The two stories are so dissimilar and yet both spring from the extraordinary pressures put on young men when they respond to the call to arms. They can have no idea what they are in for, no concept of what being called on to kill does to the human mind and identity. In the First World War the numbers involved still leave us gasping at the scale of the slaughter. Just to evince the horror once more, 630,000 British and French troops died or were maimed at the Battle of the Somme.

Memoirs, poems, novels, and histories have immortalised these terrible events as among the worst the human race can have inflicted on itself. Robert Graves, Siegfried Sassoon and Wilfrid Owen leave us in no doubt as to the sheer relentless pointlessness of it all. Yet, Sassoon, having risked court martial be issuing his polemic against the war - A Soldier's Declaration - nonetheless went back to the front drawn by his sense of overwhelming loyalty to the men who served under him. War does strange things to men.

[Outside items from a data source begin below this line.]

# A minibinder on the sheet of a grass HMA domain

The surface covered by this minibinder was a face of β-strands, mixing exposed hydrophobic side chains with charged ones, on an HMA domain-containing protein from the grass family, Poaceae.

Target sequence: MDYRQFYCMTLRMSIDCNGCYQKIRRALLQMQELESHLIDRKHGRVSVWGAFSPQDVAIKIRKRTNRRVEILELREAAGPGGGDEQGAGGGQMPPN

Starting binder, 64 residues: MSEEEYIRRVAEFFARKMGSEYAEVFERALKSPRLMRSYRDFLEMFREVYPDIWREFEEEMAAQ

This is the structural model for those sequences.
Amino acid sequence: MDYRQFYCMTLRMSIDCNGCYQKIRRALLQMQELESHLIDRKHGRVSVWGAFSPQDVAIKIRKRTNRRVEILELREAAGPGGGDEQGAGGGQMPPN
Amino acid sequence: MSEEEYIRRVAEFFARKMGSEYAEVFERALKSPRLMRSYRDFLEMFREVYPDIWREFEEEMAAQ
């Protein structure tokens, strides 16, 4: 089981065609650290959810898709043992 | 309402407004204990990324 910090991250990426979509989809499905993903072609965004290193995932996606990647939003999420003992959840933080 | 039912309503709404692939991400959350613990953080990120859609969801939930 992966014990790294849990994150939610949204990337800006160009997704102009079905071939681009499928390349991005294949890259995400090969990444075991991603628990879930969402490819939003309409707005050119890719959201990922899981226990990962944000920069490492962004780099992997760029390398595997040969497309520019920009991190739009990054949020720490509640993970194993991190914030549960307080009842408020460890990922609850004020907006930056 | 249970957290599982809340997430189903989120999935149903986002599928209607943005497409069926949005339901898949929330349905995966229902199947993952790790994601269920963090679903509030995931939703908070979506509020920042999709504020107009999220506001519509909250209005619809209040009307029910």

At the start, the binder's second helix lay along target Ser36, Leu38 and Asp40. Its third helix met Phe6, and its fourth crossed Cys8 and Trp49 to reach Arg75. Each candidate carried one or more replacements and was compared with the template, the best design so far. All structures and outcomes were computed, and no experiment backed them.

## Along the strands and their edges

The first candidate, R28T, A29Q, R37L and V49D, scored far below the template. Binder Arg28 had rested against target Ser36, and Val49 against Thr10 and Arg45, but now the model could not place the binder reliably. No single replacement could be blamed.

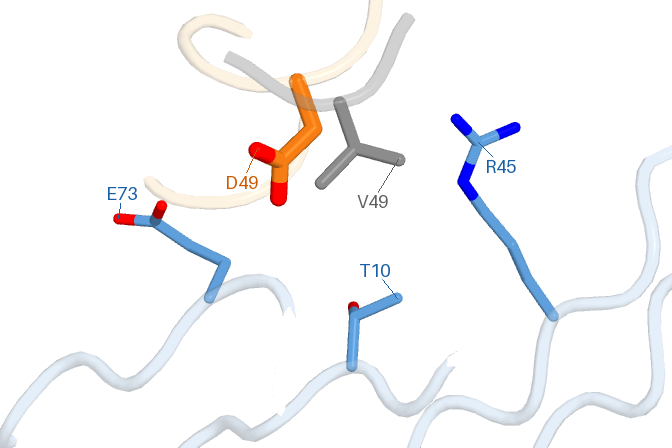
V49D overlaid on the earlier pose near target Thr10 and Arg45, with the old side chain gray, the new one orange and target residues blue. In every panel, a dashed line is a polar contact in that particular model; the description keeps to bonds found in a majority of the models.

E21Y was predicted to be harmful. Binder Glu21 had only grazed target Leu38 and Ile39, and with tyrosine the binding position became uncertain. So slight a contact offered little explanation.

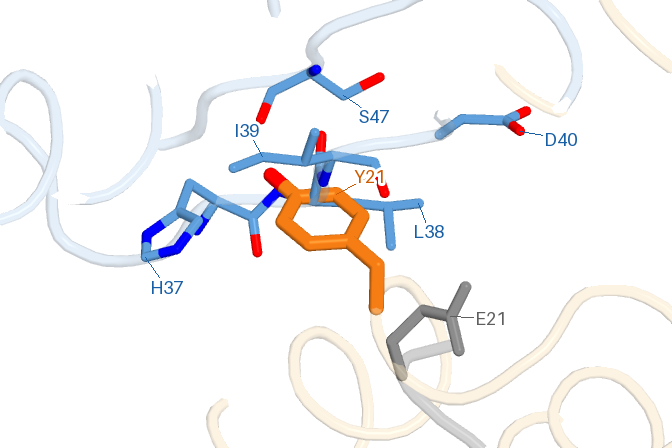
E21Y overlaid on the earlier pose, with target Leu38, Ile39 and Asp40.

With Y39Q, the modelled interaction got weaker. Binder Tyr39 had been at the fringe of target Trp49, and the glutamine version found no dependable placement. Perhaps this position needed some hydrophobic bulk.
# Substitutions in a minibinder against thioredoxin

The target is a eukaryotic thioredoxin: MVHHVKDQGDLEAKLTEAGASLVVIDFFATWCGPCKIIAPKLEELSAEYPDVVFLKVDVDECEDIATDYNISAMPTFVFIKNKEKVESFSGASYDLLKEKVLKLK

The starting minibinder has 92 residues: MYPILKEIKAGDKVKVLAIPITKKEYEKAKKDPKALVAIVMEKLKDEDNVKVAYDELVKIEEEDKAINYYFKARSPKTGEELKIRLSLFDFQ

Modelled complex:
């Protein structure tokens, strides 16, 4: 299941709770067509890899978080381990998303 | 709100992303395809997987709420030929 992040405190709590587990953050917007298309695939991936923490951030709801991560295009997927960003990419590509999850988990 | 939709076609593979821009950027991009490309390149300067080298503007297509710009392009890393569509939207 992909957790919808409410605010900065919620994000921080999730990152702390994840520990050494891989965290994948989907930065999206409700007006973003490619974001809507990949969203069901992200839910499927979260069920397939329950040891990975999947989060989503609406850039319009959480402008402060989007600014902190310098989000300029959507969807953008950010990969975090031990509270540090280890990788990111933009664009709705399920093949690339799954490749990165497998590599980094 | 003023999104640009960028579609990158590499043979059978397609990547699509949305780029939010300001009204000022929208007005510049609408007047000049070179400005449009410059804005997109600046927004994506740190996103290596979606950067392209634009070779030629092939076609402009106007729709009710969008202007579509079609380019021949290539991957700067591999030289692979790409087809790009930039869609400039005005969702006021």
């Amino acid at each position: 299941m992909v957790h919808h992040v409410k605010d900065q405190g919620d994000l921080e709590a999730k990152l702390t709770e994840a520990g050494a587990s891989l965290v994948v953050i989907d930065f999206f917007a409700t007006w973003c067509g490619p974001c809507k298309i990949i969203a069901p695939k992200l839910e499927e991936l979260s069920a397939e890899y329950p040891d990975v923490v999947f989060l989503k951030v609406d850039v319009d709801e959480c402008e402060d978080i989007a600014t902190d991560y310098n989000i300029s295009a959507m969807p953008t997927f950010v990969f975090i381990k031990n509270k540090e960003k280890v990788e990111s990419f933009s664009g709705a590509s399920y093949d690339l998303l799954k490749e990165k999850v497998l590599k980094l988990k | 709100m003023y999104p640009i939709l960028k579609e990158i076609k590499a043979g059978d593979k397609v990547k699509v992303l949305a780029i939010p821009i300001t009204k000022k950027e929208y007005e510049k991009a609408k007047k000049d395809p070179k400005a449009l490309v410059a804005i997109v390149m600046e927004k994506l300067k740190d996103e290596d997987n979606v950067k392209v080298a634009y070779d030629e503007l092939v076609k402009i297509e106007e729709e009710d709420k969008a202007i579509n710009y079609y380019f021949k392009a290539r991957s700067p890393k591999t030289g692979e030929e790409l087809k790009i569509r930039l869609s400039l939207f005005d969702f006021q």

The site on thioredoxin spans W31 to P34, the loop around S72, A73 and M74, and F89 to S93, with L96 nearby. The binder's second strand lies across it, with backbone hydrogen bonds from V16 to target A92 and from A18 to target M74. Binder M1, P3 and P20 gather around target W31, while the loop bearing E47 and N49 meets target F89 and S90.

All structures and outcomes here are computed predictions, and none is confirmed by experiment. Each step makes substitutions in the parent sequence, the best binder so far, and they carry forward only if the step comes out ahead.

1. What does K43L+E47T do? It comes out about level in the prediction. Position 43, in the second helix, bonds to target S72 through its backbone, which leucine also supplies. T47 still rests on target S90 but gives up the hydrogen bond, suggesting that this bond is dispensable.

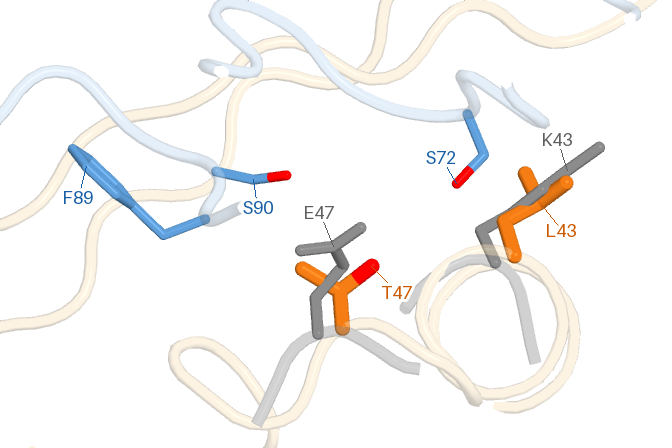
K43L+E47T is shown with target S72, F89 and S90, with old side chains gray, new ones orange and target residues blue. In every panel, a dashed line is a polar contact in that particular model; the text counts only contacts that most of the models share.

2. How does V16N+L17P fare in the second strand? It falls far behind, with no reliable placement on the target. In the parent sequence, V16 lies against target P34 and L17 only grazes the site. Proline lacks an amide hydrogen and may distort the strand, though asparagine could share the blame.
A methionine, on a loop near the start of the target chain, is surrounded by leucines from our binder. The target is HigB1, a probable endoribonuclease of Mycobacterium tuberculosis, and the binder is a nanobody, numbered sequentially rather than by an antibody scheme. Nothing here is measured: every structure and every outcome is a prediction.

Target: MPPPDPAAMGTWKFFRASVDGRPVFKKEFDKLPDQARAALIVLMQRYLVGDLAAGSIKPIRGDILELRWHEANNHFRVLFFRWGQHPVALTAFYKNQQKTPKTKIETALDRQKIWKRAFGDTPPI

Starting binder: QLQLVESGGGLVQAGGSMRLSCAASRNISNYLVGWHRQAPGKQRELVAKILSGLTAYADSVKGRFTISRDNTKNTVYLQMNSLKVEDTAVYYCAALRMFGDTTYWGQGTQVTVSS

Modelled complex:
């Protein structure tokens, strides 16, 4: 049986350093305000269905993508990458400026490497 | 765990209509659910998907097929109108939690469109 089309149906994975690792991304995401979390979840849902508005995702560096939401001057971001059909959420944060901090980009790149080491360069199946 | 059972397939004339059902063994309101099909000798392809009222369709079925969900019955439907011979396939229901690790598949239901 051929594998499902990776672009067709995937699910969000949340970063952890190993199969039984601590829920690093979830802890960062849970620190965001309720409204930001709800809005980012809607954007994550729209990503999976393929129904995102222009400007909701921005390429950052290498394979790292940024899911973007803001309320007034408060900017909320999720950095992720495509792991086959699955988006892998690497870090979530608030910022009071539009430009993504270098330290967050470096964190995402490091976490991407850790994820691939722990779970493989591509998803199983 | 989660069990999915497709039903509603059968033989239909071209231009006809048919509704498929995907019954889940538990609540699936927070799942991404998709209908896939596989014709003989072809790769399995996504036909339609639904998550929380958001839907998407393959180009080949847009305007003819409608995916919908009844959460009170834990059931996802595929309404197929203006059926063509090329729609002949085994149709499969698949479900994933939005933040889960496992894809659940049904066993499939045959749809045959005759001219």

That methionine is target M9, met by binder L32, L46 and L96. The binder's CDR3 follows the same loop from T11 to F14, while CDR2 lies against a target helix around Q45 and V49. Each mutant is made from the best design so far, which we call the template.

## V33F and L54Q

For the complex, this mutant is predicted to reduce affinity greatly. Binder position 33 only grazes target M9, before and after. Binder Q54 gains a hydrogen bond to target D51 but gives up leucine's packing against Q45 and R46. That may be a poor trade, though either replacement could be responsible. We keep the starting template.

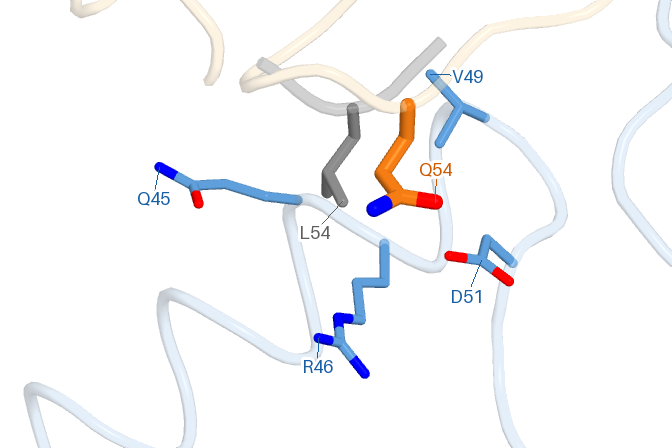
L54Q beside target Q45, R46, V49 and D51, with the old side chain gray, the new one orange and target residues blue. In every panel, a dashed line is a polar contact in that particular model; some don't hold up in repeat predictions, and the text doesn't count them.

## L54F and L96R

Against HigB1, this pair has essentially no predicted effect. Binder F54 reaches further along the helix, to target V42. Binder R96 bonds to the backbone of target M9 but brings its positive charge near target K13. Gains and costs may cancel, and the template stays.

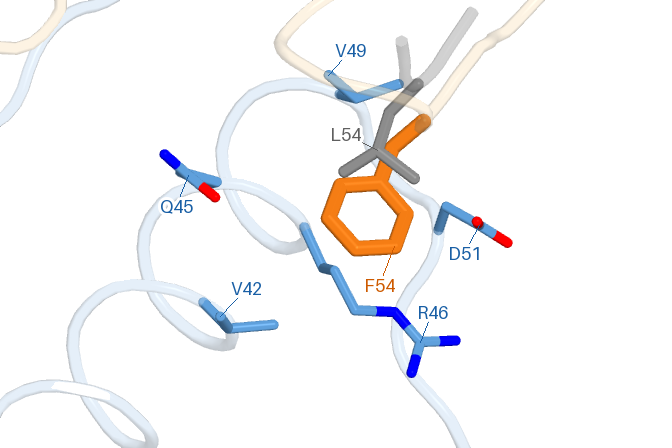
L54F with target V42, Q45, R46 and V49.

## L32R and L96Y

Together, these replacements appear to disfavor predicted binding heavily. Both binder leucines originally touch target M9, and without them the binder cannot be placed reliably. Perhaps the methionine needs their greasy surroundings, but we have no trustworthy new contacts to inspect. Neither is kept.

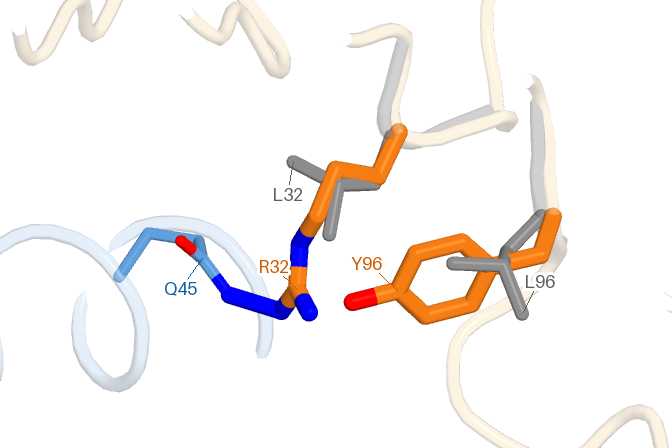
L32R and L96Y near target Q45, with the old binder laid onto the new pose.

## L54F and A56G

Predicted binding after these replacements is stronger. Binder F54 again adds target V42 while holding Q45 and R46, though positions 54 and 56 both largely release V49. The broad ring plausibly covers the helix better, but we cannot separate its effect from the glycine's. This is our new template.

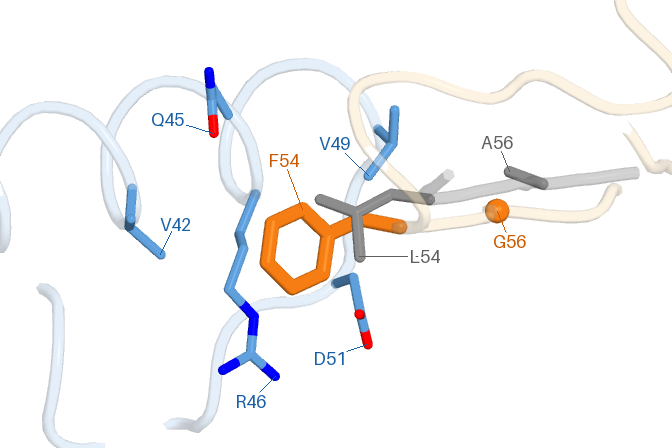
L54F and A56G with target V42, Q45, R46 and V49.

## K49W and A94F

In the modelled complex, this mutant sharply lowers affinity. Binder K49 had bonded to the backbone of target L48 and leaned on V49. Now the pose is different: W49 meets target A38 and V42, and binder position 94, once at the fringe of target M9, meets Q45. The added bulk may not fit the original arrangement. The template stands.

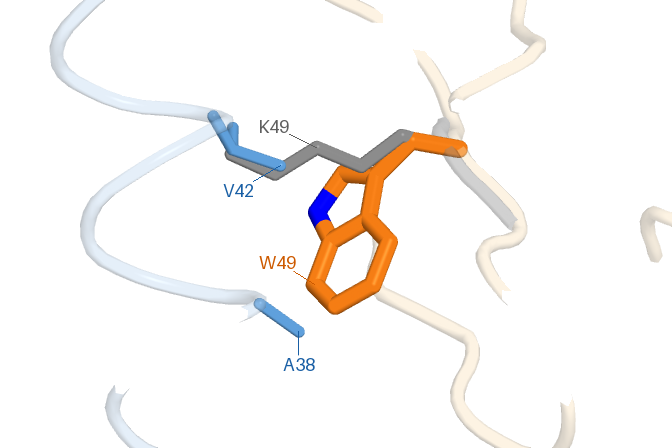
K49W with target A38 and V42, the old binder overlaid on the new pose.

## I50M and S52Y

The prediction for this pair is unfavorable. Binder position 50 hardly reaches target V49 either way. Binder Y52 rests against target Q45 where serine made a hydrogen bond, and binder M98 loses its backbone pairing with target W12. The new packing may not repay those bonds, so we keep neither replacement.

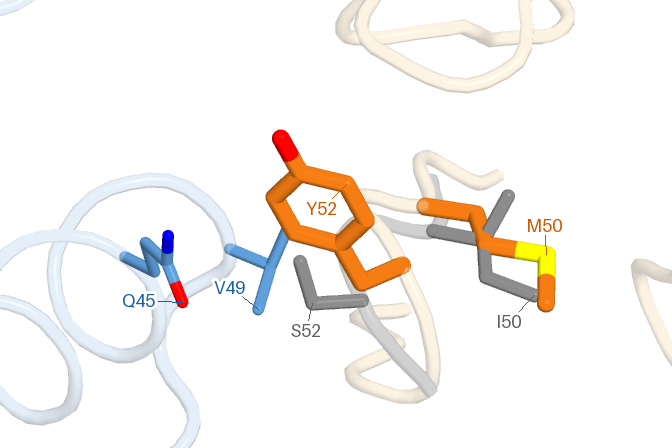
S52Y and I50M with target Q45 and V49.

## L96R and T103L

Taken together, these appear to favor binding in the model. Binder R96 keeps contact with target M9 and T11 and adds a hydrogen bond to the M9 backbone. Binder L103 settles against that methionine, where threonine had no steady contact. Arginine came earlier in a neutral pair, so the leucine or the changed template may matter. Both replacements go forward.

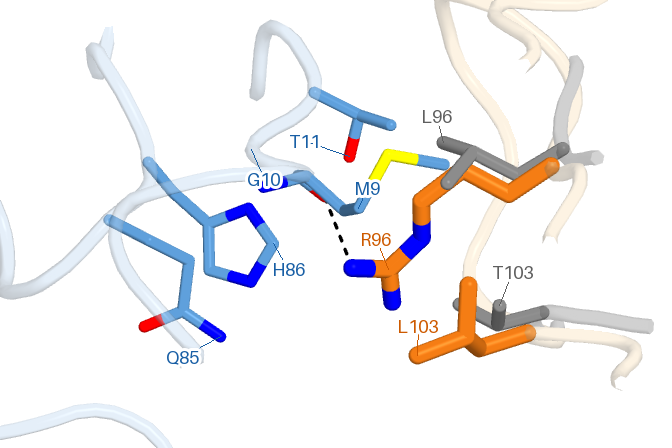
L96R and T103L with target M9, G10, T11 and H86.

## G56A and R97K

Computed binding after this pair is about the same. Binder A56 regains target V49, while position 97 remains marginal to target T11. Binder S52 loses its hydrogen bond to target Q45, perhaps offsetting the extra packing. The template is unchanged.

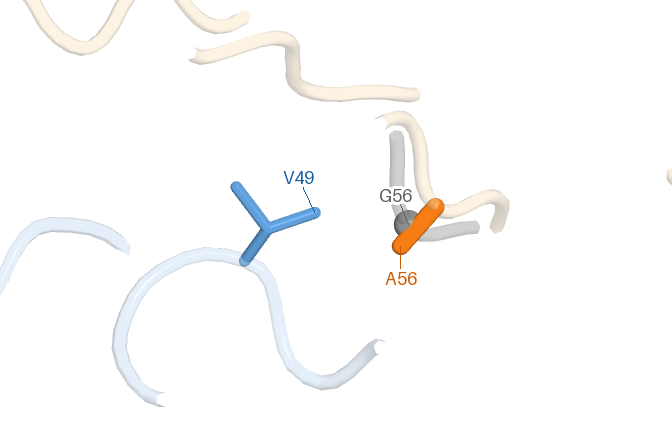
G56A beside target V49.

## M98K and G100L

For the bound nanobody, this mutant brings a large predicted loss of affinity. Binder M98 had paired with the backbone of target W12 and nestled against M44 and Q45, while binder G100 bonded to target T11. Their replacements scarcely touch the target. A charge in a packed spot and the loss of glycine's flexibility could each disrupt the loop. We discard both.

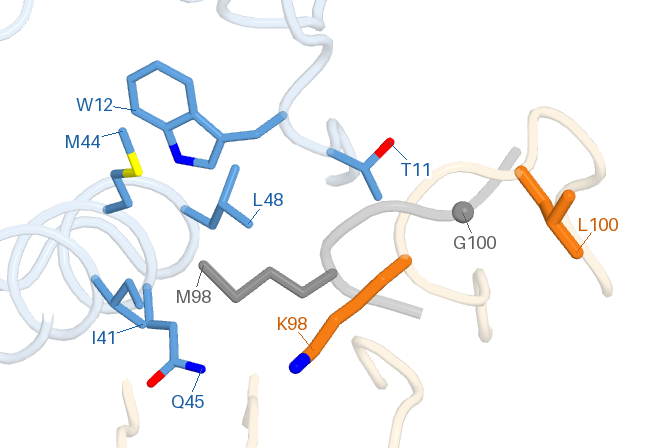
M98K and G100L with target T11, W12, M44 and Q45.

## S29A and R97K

It also breaks them. There is no doubt that a great many of the young men currently receiving their official pardons were suffering from shell shock. Television has shown us ancient footage of such suffering, the hospitalised individuals unable to control violent shaking that convulses the entire body. Today such conditions are recognised early and post-traumatic stress disorder has its place in medical diagnosis.

Private Harry Farr, whose family campaign has persisted in keeping the issue alive, was suffered terribly. Between 1915 and 1916 he reported sick "with nerves" four times. In May 1915, after the Battle of Neuve Chapelle, he stayed in hospital five months, he shook so violently the nurse had to write his letters home.

He was back in the line by October, but the following April he was sick again and spent two weeks at a dressing station. Three months later and again the same symptoms.

By September he reached the end of endurance, again trembling uncontrollably. He found no sympathy from his sergeant major, whose response was "I give fuck all for my life, and I give fuck all for yours; and I'll get you fucking well shot." His court martial was on 17 October 1916. He was shot the next day. He refused a blindfold. It was over at last.

But wars draw men to them. It drew the young 15-year-old German boy, Günter Grass, who volunteered for the submarine service and was turned down as too young. Two years later and he was conscripted, reported for duty and assigned to the 10th SS Panzer Division. Surrounded by Nazi propaganda he saw this as an elite corps in which he was proud to serve. Wounded and taken prisoner by the American forces, it was, he claims, only in the prisoner of war camp that he first began to discover the truth about the Nazi regime.

Since then, throughout his writing career he has urged his German readers to confront the truth of their past and face up to its consequences. Yet something within his heart kept his own story secret.

Not surprisingly many who have admired his integrity and probity for so long, now feel betrayed that he accepted their admiration without demur. Had he had the courage to tell his own truth in earlier years he would not now be the subject of such vilification. Wars carry their strange consequences down the years.